Of course, in one sense, that’s something we do need to know. Do you teach what the word of God teaches? But “what is your preference…” is a weak and weaselly way to ask that. And here’s where corruption – like rust or leaven – spreads: This is sent to calling congregations so they can see how pastors answer the questions. Members see this while they are literally “sheep without a shepherd.” They learn that closed communion is a preference. And then a new pastor comes in – this has happened – and they immediately try to talk the pastor into abandoning closed communion. After all, the district thinks its ok. It’s only just a preference and a policy and a resolution of synod. It doesn’t have anything to do with the actual words that came from the mouth of Jesus on the night he was betrayed? If it were that important, surely the district would not ask about preferences. It’s just some silly policy the LCMS has. If it were more, surely the district would have quoted the Word of God.

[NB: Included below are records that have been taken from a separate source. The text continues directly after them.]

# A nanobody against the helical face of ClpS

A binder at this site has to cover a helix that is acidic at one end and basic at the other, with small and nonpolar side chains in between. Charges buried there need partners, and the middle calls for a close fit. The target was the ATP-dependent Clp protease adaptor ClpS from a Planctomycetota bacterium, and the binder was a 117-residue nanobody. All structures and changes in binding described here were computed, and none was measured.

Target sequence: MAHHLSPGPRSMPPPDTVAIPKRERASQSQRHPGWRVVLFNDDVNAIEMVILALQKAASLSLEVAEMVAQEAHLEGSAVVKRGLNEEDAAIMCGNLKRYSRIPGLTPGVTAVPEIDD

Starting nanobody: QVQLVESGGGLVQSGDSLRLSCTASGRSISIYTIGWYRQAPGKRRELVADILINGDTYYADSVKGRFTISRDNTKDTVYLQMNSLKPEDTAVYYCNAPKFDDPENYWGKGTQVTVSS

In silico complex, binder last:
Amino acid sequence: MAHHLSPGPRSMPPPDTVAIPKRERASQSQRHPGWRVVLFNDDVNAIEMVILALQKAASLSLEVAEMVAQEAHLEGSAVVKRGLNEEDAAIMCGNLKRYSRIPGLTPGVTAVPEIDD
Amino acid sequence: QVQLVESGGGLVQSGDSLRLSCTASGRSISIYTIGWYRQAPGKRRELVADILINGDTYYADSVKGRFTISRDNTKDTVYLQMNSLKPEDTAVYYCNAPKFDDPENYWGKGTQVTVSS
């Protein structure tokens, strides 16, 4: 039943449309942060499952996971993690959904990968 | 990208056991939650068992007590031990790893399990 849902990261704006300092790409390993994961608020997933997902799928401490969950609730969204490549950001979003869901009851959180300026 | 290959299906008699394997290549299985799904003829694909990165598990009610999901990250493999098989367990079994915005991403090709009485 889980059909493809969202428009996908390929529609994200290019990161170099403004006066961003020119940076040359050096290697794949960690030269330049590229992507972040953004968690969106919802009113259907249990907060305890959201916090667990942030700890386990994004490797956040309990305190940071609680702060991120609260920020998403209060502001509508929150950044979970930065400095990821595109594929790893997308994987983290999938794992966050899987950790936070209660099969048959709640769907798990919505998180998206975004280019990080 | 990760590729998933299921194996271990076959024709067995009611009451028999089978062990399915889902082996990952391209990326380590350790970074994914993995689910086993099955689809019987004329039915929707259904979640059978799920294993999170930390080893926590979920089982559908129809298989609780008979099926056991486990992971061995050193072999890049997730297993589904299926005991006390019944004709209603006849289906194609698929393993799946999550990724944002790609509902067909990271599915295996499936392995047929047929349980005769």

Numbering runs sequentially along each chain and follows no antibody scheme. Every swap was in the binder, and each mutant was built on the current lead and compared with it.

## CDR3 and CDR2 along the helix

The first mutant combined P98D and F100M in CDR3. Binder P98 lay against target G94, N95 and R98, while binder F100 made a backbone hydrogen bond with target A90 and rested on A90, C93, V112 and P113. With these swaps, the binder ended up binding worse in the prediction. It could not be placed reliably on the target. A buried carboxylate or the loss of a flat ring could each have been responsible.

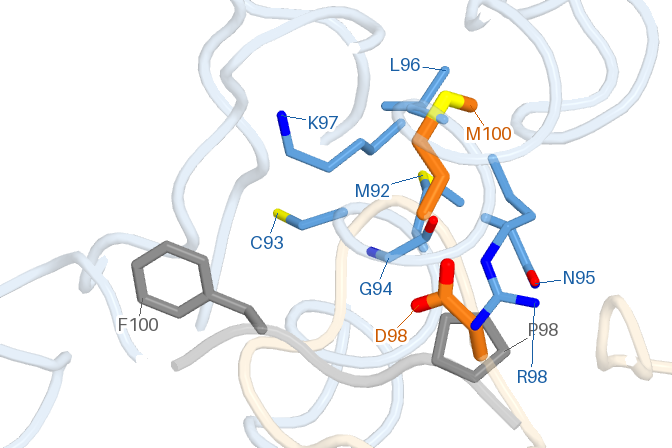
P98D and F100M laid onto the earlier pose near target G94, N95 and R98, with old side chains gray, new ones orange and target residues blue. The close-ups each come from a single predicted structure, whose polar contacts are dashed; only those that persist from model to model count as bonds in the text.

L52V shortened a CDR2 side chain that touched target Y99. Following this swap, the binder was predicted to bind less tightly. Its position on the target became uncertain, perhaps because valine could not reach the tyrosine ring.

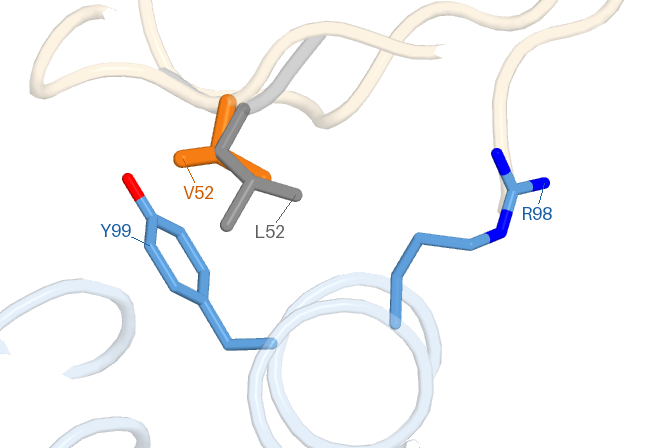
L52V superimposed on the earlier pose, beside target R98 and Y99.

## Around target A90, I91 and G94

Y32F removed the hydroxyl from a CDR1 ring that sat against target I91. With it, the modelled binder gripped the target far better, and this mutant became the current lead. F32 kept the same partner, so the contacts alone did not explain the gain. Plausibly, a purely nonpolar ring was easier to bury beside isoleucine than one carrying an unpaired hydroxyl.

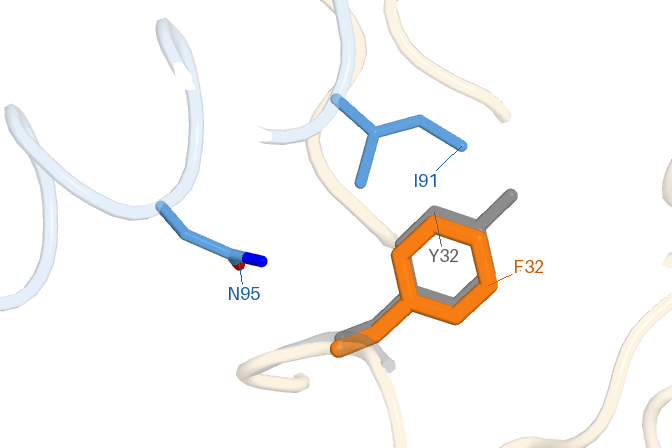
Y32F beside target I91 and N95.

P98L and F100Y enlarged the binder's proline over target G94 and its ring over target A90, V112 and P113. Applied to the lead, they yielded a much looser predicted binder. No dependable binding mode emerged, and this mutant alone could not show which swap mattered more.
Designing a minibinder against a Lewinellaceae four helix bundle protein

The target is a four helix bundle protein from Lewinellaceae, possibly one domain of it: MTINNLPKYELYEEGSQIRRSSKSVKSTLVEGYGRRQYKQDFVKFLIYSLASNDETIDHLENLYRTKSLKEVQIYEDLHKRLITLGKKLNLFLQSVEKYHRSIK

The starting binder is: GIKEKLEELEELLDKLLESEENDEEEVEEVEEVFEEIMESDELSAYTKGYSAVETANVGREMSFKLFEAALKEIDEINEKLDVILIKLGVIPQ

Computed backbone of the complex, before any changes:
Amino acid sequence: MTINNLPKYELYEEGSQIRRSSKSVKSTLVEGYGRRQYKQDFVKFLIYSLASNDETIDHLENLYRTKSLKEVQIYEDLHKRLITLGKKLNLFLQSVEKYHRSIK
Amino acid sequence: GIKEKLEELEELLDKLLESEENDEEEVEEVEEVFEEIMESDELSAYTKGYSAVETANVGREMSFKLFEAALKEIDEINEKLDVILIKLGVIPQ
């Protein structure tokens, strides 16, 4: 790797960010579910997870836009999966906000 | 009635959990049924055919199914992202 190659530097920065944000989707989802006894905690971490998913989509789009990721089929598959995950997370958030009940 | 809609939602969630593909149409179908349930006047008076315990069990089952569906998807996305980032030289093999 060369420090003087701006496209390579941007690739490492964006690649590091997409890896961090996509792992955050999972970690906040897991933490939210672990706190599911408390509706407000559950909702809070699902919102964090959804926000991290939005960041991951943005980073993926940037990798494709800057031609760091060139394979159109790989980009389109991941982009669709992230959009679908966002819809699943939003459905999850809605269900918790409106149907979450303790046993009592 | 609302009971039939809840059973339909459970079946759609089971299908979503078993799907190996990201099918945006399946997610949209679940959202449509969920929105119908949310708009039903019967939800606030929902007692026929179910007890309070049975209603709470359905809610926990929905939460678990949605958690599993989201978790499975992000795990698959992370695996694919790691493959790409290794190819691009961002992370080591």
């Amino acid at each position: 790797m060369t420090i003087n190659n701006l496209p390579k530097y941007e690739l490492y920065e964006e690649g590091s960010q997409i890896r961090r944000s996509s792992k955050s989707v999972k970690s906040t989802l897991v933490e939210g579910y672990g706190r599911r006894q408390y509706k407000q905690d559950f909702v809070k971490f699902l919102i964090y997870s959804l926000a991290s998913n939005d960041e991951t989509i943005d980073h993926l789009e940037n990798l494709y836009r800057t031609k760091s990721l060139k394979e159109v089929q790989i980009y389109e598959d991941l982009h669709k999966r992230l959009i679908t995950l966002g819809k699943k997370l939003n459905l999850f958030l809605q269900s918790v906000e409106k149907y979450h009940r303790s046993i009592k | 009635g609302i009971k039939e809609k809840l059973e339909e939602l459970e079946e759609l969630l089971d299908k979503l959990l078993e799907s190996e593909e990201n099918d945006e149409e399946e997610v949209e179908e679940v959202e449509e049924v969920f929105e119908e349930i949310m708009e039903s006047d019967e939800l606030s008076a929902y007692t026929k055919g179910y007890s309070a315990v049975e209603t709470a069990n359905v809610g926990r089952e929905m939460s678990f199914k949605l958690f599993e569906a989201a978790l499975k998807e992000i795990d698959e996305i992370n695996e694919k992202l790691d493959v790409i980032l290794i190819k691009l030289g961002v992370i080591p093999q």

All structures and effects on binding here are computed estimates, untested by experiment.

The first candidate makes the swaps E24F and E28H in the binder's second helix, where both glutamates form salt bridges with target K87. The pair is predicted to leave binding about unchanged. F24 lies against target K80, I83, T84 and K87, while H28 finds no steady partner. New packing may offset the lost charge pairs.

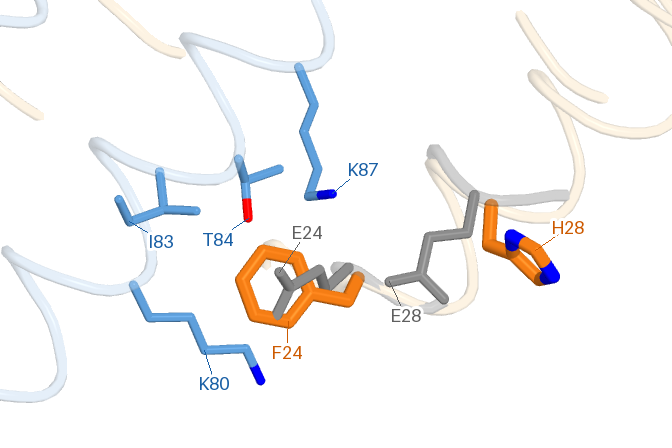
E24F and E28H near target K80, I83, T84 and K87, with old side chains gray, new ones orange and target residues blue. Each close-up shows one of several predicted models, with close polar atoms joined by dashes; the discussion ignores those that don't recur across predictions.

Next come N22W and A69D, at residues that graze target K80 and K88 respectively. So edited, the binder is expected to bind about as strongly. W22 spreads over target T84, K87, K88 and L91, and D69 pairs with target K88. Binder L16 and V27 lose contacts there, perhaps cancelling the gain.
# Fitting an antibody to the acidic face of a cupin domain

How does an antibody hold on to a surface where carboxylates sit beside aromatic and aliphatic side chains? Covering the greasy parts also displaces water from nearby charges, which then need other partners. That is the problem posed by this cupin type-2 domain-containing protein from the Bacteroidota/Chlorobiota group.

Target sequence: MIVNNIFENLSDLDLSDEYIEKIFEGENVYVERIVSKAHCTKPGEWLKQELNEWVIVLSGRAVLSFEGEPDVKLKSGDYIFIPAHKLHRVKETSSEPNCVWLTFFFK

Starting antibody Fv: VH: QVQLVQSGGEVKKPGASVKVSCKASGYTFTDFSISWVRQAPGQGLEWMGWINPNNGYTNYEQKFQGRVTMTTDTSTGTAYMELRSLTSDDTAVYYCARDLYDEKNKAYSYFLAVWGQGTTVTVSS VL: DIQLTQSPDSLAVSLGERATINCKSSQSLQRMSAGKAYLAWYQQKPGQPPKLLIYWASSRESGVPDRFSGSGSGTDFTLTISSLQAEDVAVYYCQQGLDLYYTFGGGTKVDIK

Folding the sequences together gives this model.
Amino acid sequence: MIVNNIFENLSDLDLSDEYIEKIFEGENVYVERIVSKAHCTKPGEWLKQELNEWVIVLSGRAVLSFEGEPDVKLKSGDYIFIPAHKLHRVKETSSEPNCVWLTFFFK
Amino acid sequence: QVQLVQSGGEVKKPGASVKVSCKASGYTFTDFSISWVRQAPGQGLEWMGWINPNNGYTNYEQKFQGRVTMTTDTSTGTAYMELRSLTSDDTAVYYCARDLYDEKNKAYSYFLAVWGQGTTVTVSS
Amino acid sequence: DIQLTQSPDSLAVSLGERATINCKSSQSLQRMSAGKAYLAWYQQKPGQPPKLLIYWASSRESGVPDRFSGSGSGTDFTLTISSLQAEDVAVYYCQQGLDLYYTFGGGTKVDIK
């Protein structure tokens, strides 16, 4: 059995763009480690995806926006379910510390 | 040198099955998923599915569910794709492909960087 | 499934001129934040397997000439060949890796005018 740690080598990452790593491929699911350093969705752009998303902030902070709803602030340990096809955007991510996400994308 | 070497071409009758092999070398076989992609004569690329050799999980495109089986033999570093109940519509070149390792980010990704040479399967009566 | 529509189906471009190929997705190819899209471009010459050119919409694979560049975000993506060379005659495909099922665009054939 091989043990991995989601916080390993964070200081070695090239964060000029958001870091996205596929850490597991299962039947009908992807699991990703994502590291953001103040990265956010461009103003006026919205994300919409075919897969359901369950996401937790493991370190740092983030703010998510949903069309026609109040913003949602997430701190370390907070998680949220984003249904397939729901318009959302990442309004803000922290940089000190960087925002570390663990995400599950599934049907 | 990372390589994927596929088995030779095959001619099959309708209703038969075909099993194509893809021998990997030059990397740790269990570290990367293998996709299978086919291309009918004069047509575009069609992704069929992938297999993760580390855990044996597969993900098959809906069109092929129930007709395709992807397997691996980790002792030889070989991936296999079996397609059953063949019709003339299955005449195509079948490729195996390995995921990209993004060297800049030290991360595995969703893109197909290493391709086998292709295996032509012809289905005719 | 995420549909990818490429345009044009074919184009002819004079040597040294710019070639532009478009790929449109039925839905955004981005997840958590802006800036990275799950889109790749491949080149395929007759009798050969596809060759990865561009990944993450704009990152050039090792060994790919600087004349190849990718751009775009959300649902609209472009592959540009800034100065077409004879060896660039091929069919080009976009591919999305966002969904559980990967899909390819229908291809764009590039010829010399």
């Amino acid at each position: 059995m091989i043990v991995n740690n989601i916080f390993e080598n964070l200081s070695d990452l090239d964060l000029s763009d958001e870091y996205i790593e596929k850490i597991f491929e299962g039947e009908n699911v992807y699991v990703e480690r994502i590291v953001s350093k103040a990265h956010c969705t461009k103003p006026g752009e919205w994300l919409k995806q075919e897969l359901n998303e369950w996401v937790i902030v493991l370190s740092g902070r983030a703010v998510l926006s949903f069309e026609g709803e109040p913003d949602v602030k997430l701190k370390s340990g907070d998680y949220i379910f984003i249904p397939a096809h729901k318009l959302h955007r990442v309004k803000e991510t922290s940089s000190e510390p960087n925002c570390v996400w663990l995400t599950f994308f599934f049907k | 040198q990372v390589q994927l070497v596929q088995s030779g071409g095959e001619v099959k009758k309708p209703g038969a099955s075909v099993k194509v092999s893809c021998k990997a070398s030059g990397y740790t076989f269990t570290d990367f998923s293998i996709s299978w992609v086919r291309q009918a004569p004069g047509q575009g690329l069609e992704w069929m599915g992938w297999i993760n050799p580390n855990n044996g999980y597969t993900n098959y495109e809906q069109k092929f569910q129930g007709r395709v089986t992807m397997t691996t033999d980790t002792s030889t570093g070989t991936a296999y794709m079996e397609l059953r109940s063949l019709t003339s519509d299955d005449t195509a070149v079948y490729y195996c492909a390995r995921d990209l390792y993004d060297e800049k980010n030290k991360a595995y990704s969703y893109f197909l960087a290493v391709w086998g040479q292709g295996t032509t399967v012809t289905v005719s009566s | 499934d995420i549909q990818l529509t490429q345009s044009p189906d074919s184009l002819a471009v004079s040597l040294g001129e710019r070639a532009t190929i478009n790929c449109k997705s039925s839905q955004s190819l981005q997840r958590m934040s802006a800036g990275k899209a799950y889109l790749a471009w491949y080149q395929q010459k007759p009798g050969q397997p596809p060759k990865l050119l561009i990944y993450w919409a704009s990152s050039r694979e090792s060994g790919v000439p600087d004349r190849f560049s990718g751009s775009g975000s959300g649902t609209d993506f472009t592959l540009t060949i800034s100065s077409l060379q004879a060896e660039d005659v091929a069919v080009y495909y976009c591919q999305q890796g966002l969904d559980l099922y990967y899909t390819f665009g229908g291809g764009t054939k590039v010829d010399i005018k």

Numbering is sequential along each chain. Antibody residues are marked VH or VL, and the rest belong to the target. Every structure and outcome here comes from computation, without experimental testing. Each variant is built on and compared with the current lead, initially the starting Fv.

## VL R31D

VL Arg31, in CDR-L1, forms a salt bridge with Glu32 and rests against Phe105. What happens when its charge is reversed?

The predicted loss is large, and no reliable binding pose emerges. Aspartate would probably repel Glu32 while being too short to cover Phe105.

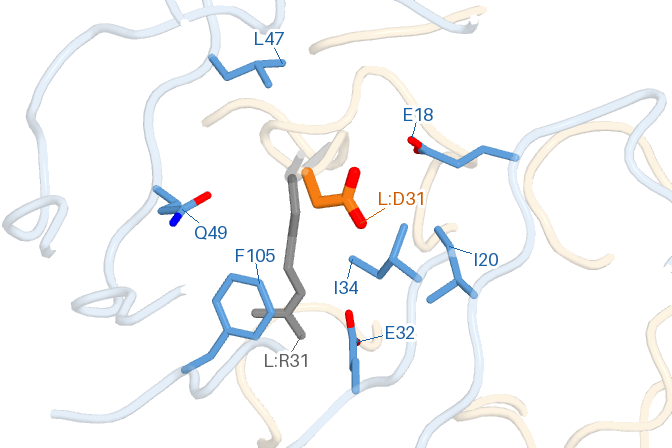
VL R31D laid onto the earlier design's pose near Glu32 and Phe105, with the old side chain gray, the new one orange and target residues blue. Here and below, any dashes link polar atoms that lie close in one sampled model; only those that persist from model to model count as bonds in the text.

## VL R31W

Members have left the church over this. I don’t mean over closed communion itself – although people have left over that. But over the synod’s treating it like a preference. And people have been mislead by this corruption to think that closed communion is really just a hang up the pastor himself has – and if he has the hang up, my local *insert local community church that isn’t LCMS here* church doesn’t have that hang up. So I’ll just start going there. Maybe I stay on the roles here until they remove me, maybe I see if this guy sticks around. Maybe I let key members know that if he leaves, I come back.

These are not hypotheticals. I have seen them happen, and not just in the congregations where I have served. Districts that attempt to be faithful to the Word of God regarding closed communion are corrupting the very congregations they are trying to keep faithful. It is diabolical, in the truest sense – it originates with demons who can only lie about our Lord and his Word.

Closed communion isn’t the only time the SET form asks about preferences for things which are clearly taught in the Word of God. Those questions are, to me, the clearest sign that our synod is not united in doctrine. The proper word for that – and one that synod officials get the vapors if you use about the LCMS – is heterodoxy. Those questions are a blight for faithful pastors and congregations. They cause division and corruption even among the faithful, and the questions continue to be asked year after year, continue to be answered year after year, continue to be sent to sheep who are led astray – not by the answer, but by the questions themselves – year after year.

That’s why I say we are asking for God’s judgment in this. Jesus had a few choice words in John about those who teach and promote lies in His name. We should probably heed those words and repent. And, just as a matter of timing, it’s better to do that sooner, rather than later.